Giovedì l'Assemblea generale dell'Onu
Giovedì intanto verrà convocata l'assemblea generale dell'Onu, mentre il consiglio di sicurezza è tornato a riunirsi d'urgenza a porte chiuse per la quarta volta, dopo che gli Usa finora hanno bloccato dichiarazioni che secondo Washington potrebbero ostacolare o nuocere alla sua «diplomazia intensa ma discreta».
Un'attività dietro le quinte, in particolare con i Paesi arabi, che però fa salire la pressione sull'amministrazione Biden sia da parte della comunità internazionale che dal partito democratico, dove aumentano le voci per una presa di posizione più forte e netta per fermare Israele.
Senza ignorare le crescenti proteste della comunità arabo-americana a favore dei palestinesi, come quelle promosse vicino a Detroit in occasione della visita del presidente ad un impianto della Ford. Per questo nella sua quarta telefonata al premier israeliano Benjamin Netanyahu, Biden ha espresso per la prima volta il suo sostegno ad un cessate il fuoco.
Ma senza fissare scadenze e ribadendo il suo «fermo sostegno al diritto di Israele di difendersi contro gli indiscriminati attacchi di razzi» di Hamas, pur «incoraggiandola a fare ogni sforzo per garantire la protezione di civili innocenti».
La paura di Biden
In quella che è la prima crisi mediorientale della sua presidenza, Biden vuole evitare il rischio politico che i suoi appelli siano ignorati e di restare impantanato in uno scacchiere che era l'ultima delle sue priorità. Tanto da non aver ancora nominato il nuovo ambasciatore in Israele e da aver mandato sul campo il vice assistente del segretario di stato Hady Amr, un diplomatico di medio livello sceso dall'aereo con lo zainetto.
Ma ha poche leve su Israele e la sospensione degli aiuti militari non sembra praticabile mentre Hamas continua a lanciare razzi contro i cittadini israeliani.
Del resto Netanyahu, che pensa alla propria sopravvivenza politica, ha ribadito che le operazioni contro Hamas e la sua rete di tunnel sotterranei andranno avanti «finché necessario», mettendo Biden in un angolo ed esponendolo all'accusa del presidente turco Recep Tayyip Erdogan di avere «le mani bagnate di sangue».
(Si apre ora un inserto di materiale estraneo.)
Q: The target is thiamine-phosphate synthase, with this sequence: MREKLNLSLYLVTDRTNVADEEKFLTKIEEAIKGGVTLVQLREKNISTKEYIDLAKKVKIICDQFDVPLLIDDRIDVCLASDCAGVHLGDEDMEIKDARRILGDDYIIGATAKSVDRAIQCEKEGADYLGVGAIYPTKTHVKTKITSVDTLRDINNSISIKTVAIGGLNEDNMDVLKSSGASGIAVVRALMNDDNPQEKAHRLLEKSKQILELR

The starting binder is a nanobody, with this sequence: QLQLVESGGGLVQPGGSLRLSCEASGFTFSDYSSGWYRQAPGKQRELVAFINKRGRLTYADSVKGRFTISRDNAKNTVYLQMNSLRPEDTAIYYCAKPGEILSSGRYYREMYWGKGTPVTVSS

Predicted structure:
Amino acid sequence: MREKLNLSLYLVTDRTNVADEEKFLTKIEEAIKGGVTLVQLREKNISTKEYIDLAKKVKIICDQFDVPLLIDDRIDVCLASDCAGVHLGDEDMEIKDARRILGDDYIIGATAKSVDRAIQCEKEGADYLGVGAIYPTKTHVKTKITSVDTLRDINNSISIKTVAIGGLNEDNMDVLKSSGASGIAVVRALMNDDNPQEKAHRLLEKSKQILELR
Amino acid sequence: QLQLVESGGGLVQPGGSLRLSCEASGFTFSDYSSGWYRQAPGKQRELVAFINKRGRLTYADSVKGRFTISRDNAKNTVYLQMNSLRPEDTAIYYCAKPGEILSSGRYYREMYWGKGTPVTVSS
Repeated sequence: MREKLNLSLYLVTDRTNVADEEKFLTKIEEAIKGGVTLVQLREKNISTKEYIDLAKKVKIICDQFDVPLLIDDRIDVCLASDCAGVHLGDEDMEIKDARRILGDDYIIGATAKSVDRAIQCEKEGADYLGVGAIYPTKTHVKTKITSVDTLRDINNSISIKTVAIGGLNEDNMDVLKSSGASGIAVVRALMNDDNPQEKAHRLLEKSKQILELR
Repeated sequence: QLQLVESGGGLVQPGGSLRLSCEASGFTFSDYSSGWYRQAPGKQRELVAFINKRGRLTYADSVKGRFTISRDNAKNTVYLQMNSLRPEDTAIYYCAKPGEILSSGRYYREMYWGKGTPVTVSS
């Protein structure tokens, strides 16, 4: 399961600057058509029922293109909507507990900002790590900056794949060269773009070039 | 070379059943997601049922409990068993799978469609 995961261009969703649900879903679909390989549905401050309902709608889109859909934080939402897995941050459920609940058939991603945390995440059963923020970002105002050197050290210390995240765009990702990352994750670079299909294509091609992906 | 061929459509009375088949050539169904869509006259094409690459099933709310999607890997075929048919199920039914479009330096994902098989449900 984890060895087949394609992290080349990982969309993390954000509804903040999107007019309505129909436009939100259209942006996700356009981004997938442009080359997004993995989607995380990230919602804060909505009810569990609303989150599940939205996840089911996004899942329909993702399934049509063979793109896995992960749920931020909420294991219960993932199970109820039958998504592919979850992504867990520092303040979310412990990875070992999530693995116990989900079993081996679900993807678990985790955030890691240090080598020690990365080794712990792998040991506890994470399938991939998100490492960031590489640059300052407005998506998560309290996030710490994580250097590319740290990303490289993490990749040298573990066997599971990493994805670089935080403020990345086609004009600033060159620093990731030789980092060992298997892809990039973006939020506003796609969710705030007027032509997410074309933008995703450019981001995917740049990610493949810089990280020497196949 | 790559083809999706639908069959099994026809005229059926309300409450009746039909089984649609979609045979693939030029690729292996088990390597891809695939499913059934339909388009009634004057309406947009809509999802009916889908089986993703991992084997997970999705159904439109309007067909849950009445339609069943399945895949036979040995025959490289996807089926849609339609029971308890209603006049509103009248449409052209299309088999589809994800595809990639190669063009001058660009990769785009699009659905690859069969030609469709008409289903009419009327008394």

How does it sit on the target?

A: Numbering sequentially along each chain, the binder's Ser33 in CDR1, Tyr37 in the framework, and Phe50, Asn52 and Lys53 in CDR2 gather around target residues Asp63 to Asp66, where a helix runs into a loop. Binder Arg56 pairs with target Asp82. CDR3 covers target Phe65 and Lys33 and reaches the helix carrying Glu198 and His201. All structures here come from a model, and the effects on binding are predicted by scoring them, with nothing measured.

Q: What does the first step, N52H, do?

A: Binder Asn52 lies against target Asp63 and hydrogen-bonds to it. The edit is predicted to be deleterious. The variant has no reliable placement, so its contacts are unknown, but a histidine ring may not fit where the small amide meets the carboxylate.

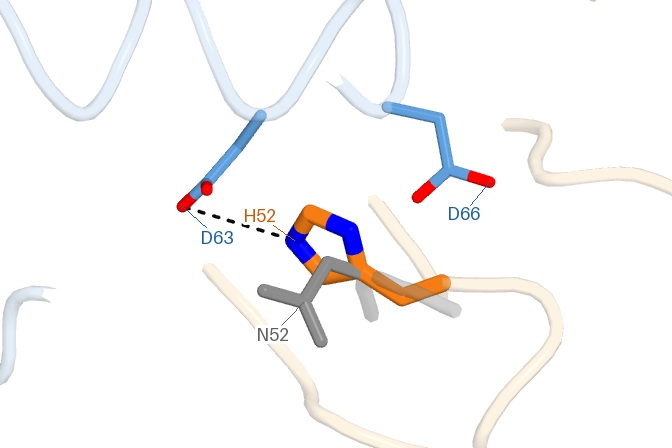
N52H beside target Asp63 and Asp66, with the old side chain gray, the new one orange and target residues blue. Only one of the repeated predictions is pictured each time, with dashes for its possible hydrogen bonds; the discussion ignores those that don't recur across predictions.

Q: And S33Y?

Ma il pressing dietro le quinte prosegue su ambo le parti. Il segretario di Stato Usa Antony Blinken sta tessendo una fitta tela diplomatica, dall'Ue ai Paesi arabi che sostengono Hamas e la causa palestinese. Si muove anche il presidente francese Emmanuel Macron, che oggi ha tenuto un trilaterale con il re di Giordania Abdallah II (in video conferenza) e con il presidente egiziano Abdel Fattah al-Sisi, il quale ha già promesso 500 milioni di dollari per la ricostruzione di Gaza.